Experimental validation was performed on a three‑zone tropical residence located in Malaysia. The building features a living room, a bedroom, and a kitchen, each with large sliding doors or windows that provide direct visual and radiative connection to the adjacent space. High‑resolution sensors recorded indoor air temperature, incident short‑wave flux on interior surfaces, and outdoor meteorological data over a two‑week period that included clear‑sky, partially cloudy, and rainy conditions.

Two simulation scenarios were compared: (1) the baseline CODYRUN configuration that either neglects inter‑zone short‑wave exchange or treats it with a simple “average glazing” factor, and (2) the enhanced configuration that incorporates the ISWEM. The enhanced model achieved a mean absolute error (MAE) of 4.8 % for indoor temperature and 5.2 % for surface short‑wave flux, whereas the baseline model exhibited MAEs of 12.3 % and 13.7 % respectively.
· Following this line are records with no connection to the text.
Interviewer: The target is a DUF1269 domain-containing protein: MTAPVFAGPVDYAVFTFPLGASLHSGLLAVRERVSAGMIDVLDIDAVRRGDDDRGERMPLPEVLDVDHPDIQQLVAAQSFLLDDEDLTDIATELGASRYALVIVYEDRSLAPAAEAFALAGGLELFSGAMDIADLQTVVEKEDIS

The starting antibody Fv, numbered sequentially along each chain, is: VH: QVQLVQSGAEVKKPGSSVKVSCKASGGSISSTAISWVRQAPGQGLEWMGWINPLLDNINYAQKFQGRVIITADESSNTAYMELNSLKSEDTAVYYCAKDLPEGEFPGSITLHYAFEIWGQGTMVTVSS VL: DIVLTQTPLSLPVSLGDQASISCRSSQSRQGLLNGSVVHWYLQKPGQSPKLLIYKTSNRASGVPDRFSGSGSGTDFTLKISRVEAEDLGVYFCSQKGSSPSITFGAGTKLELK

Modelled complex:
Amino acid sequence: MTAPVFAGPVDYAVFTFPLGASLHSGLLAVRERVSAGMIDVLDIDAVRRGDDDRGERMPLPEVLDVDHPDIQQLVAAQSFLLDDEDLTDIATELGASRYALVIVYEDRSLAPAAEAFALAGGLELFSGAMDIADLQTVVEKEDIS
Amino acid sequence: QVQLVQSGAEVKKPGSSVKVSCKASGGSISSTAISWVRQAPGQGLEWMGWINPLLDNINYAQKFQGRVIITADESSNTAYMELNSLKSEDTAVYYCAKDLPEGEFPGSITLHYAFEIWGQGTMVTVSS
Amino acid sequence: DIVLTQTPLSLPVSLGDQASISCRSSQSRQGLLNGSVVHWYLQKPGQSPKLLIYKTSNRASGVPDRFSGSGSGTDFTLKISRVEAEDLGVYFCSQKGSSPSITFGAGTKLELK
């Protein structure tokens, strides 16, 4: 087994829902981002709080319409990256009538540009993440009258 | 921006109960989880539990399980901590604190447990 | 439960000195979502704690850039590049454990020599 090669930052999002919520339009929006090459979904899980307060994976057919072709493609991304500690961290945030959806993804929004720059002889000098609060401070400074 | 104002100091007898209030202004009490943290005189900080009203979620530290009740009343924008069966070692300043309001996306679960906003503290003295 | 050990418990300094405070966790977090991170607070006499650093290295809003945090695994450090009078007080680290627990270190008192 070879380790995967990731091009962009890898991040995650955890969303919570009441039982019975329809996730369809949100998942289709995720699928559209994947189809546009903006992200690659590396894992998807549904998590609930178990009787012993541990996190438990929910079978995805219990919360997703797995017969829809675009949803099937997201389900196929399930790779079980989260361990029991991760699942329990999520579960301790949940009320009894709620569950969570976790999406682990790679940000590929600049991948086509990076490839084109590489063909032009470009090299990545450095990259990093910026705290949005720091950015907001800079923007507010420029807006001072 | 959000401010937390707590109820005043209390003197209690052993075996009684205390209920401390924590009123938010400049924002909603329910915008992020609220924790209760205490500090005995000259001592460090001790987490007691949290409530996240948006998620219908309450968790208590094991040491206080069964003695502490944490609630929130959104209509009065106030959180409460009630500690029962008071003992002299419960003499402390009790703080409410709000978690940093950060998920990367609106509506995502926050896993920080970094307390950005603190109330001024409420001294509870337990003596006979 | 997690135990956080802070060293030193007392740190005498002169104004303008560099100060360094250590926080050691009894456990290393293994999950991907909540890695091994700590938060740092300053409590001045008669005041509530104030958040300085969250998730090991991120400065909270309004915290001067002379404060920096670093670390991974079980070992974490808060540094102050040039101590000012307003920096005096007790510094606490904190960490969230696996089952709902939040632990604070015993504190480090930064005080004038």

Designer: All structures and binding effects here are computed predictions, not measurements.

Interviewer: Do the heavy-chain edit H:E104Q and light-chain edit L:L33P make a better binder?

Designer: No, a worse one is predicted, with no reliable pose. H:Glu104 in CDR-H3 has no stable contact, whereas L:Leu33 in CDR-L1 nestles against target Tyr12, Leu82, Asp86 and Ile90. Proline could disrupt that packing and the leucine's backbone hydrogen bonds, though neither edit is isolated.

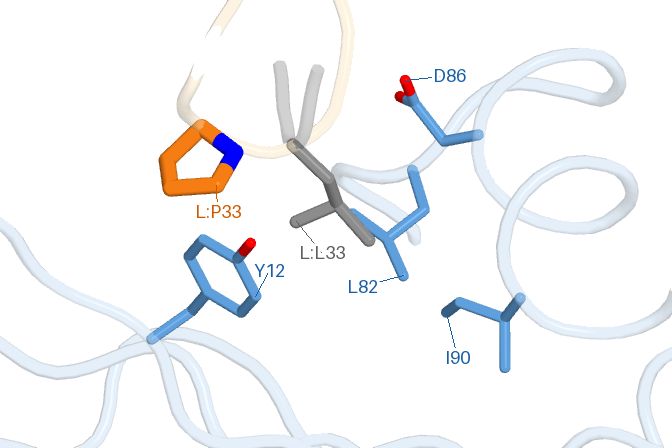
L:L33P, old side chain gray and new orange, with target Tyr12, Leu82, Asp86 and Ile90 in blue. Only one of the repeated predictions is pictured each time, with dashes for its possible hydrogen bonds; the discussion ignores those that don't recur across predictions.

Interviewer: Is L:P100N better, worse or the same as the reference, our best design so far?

The improvement was most pronounced during the afternoon peak when solar gains through the large openings dominate the thermal response; the ISWEM correctly captured the rapid temperature rise in the zone receiving direct sunlight and the simultaneous cooling effect in the shaded adjacent zone.

Key contributions of the work are:

1. A linear matrix formulation that reduces the complex radiative network to a set of coefficients that can be easily calibrated or updated for different glazing types, opening sizes, and climatic contexts.
2. A practical method for estimating effective view factors for large, non‑planar openings in tropical architecture, based on field‑derived correction factors.
3. Integration with an open‑source simulation engine (CODYRUN), ensuring that the methodology is reproducible, extensible, and accessible to practitioners and researchers.
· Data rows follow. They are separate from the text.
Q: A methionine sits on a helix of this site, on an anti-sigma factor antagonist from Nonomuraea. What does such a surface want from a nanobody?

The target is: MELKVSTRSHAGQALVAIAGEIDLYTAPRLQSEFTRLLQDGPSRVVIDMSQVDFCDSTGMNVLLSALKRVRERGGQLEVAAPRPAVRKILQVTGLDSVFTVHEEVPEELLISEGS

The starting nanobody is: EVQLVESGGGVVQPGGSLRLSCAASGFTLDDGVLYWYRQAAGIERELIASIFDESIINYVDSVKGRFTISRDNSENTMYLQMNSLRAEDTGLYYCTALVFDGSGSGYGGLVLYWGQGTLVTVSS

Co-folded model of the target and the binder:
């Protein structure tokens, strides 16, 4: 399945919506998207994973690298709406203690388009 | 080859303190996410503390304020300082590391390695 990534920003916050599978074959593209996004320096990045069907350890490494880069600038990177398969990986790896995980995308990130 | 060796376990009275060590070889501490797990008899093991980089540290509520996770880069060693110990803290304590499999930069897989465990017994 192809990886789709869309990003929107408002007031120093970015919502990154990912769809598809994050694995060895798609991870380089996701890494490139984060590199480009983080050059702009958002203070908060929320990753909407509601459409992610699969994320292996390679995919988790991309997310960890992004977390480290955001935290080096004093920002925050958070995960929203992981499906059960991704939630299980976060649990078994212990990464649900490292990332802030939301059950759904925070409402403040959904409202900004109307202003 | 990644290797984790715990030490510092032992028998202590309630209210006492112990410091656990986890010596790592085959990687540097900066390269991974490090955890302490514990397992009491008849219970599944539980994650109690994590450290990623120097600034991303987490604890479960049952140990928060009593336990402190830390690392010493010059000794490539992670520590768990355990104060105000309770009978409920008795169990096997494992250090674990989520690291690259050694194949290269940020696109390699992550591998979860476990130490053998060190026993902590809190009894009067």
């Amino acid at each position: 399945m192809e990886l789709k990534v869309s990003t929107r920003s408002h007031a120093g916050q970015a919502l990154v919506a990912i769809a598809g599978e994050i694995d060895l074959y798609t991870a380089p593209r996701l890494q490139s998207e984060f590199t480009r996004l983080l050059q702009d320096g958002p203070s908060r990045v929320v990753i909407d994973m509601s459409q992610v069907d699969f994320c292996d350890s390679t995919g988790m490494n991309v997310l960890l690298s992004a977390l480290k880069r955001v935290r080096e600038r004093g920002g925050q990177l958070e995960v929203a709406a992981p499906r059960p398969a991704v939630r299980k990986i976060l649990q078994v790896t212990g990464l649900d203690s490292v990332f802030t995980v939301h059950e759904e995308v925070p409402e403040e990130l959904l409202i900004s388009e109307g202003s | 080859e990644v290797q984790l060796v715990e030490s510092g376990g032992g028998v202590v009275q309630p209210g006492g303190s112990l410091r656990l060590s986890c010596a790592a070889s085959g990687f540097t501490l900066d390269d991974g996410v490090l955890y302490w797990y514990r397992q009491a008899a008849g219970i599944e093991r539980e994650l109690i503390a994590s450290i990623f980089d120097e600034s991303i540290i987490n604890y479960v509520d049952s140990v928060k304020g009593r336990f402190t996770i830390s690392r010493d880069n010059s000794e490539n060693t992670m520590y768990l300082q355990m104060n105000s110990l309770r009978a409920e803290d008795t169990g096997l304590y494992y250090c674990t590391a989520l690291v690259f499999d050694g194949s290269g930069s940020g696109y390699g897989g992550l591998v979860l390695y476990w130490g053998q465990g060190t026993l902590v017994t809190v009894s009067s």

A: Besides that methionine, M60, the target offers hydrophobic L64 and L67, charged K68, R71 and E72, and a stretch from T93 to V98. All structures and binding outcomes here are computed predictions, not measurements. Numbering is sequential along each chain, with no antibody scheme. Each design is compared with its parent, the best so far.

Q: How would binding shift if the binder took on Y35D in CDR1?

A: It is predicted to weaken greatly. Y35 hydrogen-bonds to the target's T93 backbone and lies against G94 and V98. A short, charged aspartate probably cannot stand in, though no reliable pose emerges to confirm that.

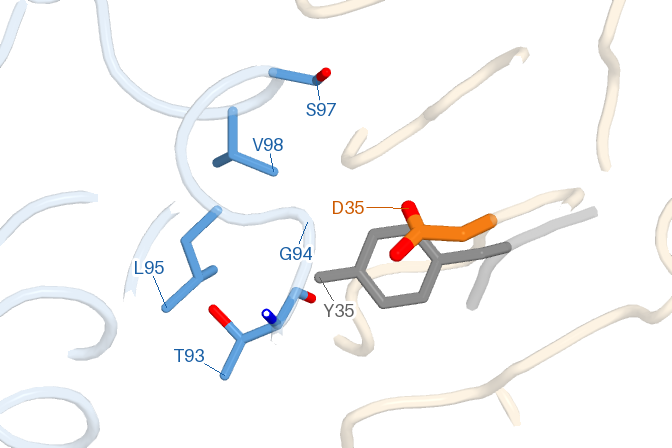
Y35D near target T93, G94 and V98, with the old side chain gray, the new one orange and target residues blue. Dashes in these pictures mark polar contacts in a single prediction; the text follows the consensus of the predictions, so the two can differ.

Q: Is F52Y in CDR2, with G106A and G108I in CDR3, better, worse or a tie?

The authors acknowledge several limitations. The uniform‑temperature assumption may break down in zones with strong internal heat sources (e.g., cooking appliances) or strong stratification, potentially leading to under‑prediction of local hot spots. The current implementation treats only short‑wave (solar) radiation; long‑wave radiative exchange between zones is still handled by the existing CODYRUN module and is not coupled through the ISWEM. Finally, dynamic shading devices such as blinds or operable louvers were not modeled, although the matrix framework could accommodate time‑varying a ij values.

Future research directions include extending the matrix to a multi‑node representation within each zone to capture temperature gradients, coupling short‑ and long‑wave radiation in a unified exchange matrix, and incorporating real‑time control of shading devices to evaluate active daylighting strategies.

In summary, the paper presents a concise, physically grounded, and computationally efficient approach to model inter‑zone short‑wave radiative couplings through windows and large openings. Validation against measured data from a real tropical building demonstrates that the method markedly improves prediction accuracy while preserving the speed required for whole‑building, multi‑zone simulations. This makes the approach highly relevant for designers, energy modelers, and researchers seeking to assess daylighting, solar gain, and overall thermal performance in buildings with extensive glazing.